Last Updated: Friday - 09/24/2010
Week of November 18, 2002
Church objects to plan for school lawsuits
Ottawa may sabotage its own initiative, says CCCB spokesman
By ART BABYCH Canadian Catholic News Ottawa
A plan to speed up the settlement of thousands of Indian residential school lawsuits may go before the federal cabinet soon but the question of whether the churches will be involved is up in the air.
Quoting unnamed sources, The Canadian Press reported Nov. 10 that the plan, which would move the lawsuits out of the courts and into the hands of adjudicators, is set to go before cabinet by the end of November.
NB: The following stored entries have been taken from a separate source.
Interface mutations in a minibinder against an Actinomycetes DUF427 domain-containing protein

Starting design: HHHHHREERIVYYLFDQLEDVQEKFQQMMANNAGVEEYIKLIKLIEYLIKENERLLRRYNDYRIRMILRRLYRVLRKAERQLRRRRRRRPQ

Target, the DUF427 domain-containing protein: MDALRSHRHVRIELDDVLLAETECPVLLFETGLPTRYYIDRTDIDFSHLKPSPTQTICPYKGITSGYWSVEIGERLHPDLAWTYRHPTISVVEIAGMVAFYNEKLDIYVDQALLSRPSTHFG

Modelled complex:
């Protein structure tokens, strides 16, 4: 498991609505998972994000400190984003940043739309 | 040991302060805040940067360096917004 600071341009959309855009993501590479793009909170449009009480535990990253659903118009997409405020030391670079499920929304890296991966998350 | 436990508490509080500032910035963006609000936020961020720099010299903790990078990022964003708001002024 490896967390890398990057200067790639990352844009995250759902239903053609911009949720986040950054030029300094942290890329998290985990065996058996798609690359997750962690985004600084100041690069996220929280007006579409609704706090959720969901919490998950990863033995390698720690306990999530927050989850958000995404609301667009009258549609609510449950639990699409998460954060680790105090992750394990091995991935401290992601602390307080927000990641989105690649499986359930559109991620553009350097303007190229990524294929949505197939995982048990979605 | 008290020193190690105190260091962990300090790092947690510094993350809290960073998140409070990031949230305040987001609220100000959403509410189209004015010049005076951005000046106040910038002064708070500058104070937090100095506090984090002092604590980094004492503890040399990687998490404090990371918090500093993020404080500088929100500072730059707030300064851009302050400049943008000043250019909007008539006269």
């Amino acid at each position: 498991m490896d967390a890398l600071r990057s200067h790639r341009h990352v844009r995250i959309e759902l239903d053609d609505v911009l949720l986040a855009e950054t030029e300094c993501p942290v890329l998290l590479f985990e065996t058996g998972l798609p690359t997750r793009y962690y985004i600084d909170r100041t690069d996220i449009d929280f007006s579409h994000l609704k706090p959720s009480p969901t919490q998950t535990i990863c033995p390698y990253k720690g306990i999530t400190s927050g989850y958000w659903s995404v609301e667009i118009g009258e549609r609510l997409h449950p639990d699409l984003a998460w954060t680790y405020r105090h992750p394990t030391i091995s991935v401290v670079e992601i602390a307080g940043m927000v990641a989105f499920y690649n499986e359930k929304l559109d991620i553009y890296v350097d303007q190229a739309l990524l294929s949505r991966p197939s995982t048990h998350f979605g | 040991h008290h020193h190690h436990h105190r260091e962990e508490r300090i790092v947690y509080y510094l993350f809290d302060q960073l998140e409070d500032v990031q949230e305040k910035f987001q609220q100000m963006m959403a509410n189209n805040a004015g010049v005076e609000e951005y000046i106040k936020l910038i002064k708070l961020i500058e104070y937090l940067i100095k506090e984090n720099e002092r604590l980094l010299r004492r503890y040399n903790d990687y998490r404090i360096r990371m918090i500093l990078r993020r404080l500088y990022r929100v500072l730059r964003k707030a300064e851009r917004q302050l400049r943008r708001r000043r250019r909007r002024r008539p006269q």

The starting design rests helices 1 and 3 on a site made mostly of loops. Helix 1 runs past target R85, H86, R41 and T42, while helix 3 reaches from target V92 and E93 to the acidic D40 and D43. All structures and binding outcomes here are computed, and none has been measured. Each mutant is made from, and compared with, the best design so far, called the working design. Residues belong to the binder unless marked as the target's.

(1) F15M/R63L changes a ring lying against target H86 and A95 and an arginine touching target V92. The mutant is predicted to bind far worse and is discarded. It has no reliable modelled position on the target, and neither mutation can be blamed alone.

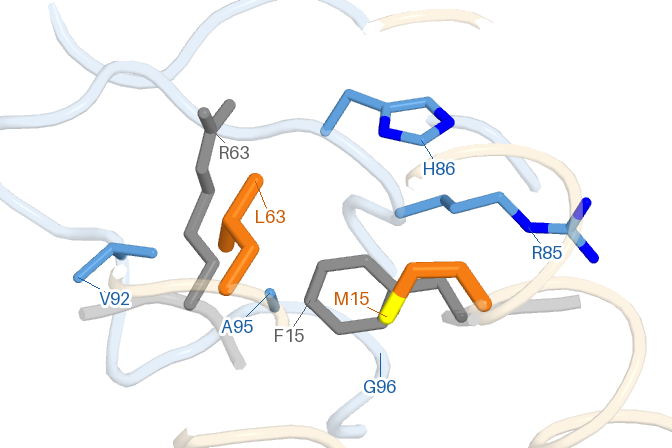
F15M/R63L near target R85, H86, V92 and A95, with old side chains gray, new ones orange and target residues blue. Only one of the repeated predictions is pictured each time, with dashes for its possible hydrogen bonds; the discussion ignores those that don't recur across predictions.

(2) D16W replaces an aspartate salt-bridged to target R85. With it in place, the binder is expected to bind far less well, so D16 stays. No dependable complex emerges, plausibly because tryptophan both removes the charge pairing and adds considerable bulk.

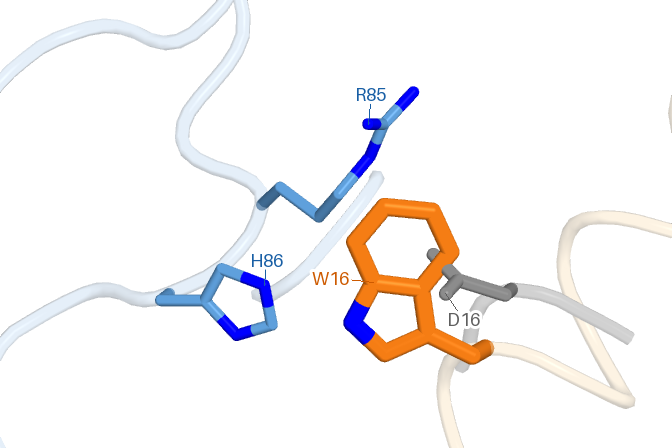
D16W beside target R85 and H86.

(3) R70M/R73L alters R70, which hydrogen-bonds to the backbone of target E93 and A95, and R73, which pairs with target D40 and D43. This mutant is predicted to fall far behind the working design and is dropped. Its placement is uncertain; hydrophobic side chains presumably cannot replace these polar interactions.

Ottawa would pay 70 per cent of the validated claims based on an established grid of offences, it said.
Abuse victims would have to turn to the Church and religious organizations that ran the schools on contract to the federal government for the remaining 30 per cent.
But Gerry Kelly, aboriginal affairs advisor for the Canadian Conference of Catholic Bishops, says that by tying the 70 per cent figure to its resolution framework Ottawa "may sabotage its own initiative."
If the news report is accurate, "What the government is doing is placing a condition on Church participation in such framework," Kelly said in a CCN interview Nov. 12. "And it is unacceptable."
The figure of 70 per cent means that "the government is going to offload to the plaintiff 30 per cent of the compensation award regardless of whether or not there's a Church organization that has the capacity or the obligation to assume the remaining 30 per cent," said Kelly.
"It imposes an arbitrary figure in terms of apportionment and the government already knows that the 30 per cent number is unsustainable by the churches."
If the government insists on agreements based on the 70 per cent formula, "It is not going to get the participation of Church organizations, even to the process of validation," said Kelly. "It may be a decent process but to tag onto that such an arbitrary element that has been the subject of negotiations and disagreement for the last three years" is unacceptable, he said.
Talks between the churches and the federal government broke down a year ago after Ottawa unilaterally agreed to pay 70 per cent of the cost of abuse claims reached out of court. The churches wanted a more comprehensive deal taking into account their ability to pay and a long-term healing process.
The Canadian Press report said that a team of adjudicators would reach settlements with 75 per cent of the more than 12,000 plaintiffs within seven years.
Catholic Church organizations are named in 73 per cent of the lawsuits and Anglican organizations in 18 per cent.